他拎了两个袋子回来,一袋好像是衣服,我看见他拿出来,都还挂着吊牌,款式是按照他平时的喜好严格挑选的——衬衣、毛衫,尺码合适,连颜色都跟他现有的衣服完全匹配。
忙绿的单身男人芹泽律师肯定不会准备这些,这是恐怕是青砥律师才能做到的体贴。我看见他把吊牌一个个剪掉,“不试试吗?”
“嗯?”榎本笑了笑,“不试了,看着应该正好。”
我有点坐不住了,站起来去看他的另一个袋子,好像装了一些吃的。我蹲下来刚想打开,听见榎本说,“我特意让他们带的。
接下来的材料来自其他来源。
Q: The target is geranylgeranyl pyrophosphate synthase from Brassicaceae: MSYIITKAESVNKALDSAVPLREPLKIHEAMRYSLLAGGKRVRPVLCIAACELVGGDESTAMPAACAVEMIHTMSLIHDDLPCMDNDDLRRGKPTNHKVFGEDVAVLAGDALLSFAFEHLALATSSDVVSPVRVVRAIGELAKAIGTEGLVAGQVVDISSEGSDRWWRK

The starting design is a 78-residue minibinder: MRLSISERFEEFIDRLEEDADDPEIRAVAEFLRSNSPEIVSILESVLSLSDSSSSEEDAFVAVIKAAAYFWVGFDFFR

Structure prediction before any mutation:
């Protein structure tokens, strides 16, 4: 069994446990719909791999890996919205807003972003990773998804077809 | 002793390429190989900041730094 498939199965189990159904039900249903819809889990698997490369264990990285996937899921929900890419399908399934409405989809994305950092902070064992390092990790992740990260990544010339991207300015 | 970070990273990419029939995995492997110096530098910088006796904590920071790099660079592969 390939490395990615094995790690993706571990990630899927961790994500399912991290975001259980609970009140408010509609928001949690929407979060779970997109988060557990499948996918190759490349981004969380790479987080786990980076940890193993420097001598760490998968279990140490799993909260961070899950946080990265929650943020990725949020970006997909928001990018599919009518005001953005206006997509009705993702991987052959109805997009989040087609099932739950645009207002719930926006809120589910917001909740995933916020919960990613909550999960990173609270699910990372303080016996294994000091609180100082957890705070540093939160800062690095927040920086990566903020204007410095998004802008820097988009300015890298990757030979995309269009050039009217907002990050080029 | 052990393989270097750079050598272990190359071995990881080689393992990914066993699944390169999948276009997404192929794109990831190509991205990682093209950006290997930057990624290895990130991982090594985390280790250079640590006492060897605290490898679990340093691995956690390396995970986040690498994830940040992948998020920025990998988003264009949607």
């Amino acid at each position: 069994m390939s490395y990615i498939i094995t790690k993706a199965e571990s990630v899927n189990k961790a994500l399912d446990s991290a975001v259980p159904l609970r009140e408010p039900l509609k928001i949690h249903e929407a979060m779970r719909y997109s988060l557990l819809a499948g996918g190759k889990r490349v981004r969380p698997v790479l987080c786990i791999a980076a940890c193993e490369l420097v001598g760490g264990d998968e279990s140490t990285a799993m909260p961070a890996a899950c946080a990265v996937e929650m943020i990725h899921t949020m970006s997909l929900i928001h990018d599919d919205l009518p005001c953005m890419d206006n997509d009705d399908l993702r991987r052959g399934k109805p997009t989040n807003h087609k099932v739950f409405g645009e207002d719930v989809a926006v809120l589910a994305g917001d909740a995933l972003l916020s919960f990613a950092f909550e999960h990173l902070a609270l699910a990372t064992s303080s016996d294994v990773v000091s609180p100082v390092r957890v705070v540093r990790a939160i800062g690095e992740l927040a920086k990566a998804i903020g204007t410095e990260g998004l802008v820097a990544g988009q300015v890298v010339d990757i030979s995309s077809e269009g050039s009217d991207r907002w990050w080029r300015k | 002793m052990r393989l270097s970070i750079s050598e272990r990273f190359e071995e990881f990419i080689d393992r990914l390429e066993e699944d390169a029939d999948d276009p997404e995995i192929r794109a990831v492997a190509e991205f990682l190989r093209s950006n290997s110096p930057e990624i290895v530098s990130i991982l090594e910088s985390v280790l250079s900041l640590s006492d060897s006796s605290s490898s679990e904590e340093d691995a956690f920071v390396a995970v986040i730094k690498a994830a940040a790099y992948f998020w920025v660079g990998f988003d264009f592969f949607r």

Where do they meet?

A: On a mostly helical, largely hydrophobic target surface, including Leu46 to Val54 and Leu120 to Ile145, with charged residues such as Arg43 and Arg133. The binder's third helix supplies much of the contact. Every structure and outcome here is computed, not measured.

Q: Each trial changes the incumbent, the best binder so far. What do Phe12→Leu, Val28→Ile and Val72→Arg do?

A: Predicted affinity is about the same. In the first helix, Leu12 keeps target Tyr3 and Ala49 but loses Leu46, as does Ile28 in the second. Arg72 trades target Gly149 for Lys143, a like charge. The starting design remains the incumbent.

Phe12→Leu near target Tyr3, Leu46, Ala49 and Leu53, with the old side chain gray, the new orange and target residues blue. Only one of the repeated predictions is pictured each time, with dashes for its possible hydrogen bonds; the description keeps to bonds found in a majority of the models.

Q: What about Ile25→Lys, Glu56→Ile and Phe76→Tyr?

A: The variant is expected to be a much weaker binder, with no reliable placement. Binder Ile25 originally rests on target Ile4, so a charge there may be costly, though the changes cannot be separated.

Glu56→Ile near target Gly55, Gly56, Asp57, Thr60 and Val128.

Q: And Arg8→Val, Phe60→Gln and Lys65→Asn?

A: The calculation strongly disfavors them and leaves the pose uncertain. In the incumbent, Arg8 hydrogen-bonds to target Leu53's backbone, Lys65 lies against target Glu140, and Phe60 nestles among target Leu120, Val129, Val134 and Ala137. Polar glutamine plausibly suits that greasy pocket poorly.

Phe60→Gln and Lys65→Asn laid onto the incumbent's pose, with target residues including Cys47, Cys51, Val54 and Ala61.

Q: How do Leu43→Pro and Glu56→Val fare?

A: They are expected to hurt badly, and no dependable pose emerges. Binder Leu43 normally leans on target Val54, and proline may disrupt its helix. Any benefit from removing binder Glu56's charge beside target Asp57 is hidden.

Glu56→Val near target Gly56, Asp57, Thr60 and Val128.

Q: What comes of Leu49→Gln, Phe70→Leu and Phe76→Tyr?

”
“……肉铺吗?”
“你不是喜欢吃吗?”
“我没有特别喜欢……”可是一想到在食堂还因为这个闹过别扭,只好迅速改口说“嗯还行挺爱吃的。”我纠结地看着满满一大袋的肉铺——这个青砥律师好像也不是那么的体贴,难道说了肉铺就不能掺杂着带点儿别的……
榎本好像误会了我的意思,他笑着说,“你不用虎视眈眈的,上次吃了你那么多,这次都是给你的。”
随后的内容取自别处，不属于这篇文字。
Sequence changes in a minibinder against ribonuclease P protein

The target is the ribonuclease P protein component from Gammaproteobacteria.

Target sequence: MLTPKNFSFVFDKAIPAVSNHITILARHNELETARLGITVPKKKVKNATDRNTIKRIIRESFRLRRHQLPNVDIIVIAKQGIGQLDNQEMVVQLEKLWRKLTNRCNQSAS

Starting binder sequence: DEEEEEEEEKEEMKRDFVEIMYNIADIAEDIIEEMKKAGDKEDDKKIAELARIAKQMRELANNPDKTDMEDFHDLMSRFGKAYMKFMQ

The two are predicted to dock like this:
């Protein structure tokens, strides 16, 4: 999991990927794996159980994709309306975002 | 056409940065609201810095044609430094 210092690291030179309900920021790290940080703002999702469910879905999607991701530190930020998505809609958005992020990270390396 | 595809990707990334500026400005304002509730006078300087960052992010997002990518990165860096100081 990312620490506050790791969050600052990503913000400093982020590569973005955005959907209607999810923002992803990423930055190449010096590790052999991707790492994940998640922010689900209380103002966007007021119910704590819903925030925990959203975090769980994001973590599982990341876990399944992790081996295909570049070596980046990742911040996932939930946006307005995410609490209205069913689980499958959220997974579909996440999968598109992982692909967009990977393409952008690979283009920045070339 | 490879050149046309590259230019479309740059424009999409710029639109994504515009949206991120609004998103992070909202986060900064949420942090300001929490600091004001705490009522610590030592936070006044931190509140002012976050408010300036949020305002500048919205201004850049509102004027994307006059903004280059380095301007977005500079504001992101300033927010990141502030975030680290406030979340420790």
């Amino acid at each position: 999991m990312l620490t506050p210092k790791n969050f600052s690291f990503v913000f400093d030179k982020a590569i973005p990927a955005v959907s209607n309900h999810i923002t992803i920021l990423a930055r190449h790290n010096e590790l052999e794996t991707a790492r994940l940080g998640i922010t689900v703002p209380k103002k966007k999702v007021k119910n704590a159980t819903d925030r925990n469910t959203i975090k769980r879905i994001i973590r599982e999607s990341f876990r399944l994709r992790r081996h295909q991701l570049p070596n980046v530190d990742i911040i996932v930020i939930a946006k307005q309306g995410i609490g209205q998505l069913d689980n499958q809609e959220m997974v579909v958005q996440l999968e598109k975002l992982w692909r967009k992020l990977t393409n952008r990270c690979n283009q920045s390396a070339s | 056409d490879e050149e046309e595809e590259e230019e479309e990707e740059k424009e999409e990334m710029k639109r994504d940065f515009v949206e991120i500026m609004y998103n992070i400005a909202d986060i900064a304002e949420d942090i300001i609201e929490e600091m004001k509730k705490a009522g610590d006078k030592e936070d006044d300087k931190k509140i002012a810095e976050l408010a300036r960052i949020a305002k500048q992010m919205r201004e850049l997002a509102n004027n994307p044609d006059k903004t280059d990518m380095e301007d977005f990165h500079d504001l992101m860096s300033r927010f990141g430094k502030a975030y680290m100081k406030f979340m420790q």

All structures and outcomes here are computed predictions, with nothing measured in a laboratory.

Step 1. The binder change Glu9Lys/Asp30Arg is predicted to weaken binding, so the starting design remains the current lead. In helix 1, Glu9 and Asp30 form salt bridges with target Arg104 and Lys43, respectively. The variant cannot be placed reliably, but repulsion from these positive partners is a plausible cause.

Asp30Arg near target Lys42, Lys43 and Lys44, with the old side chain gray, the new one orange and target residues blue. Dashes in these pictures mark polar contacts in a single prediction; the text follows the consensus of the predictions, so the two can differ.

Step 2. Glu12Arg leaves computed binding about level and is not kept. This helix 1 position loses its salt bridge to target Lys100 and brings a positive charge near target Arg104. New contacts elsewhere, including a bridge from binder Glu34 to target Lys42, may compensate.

“你真是的,拿别人的好意做人情。”我笑着揶揄他,“我不能领你的情,青砥律师知道了会不开心的。”
“有这么严重吗?”榎本收起笑容,把衣服叠好放进柜子里,“神乐总是那么在意别人的想法,可我想不到那么多,我只能想到……”
他忽然收住了话,我也有点发蒙了。我扶着他的床边站起来,血压一时失衡让我的脑袋更不灵光了。我拎起那个一大袋的肉铺,真的好沉,“跟你开玩笑呢——我吃,都是我的你不许碰。”我费力地把那个袋子塞到我的床底下,“你说还来不来得及申请打电话啊,想告诉浅间警官下周带啤酒过来……”
我听见背后洗手间的门关上的声音,榎本径去洗澡了。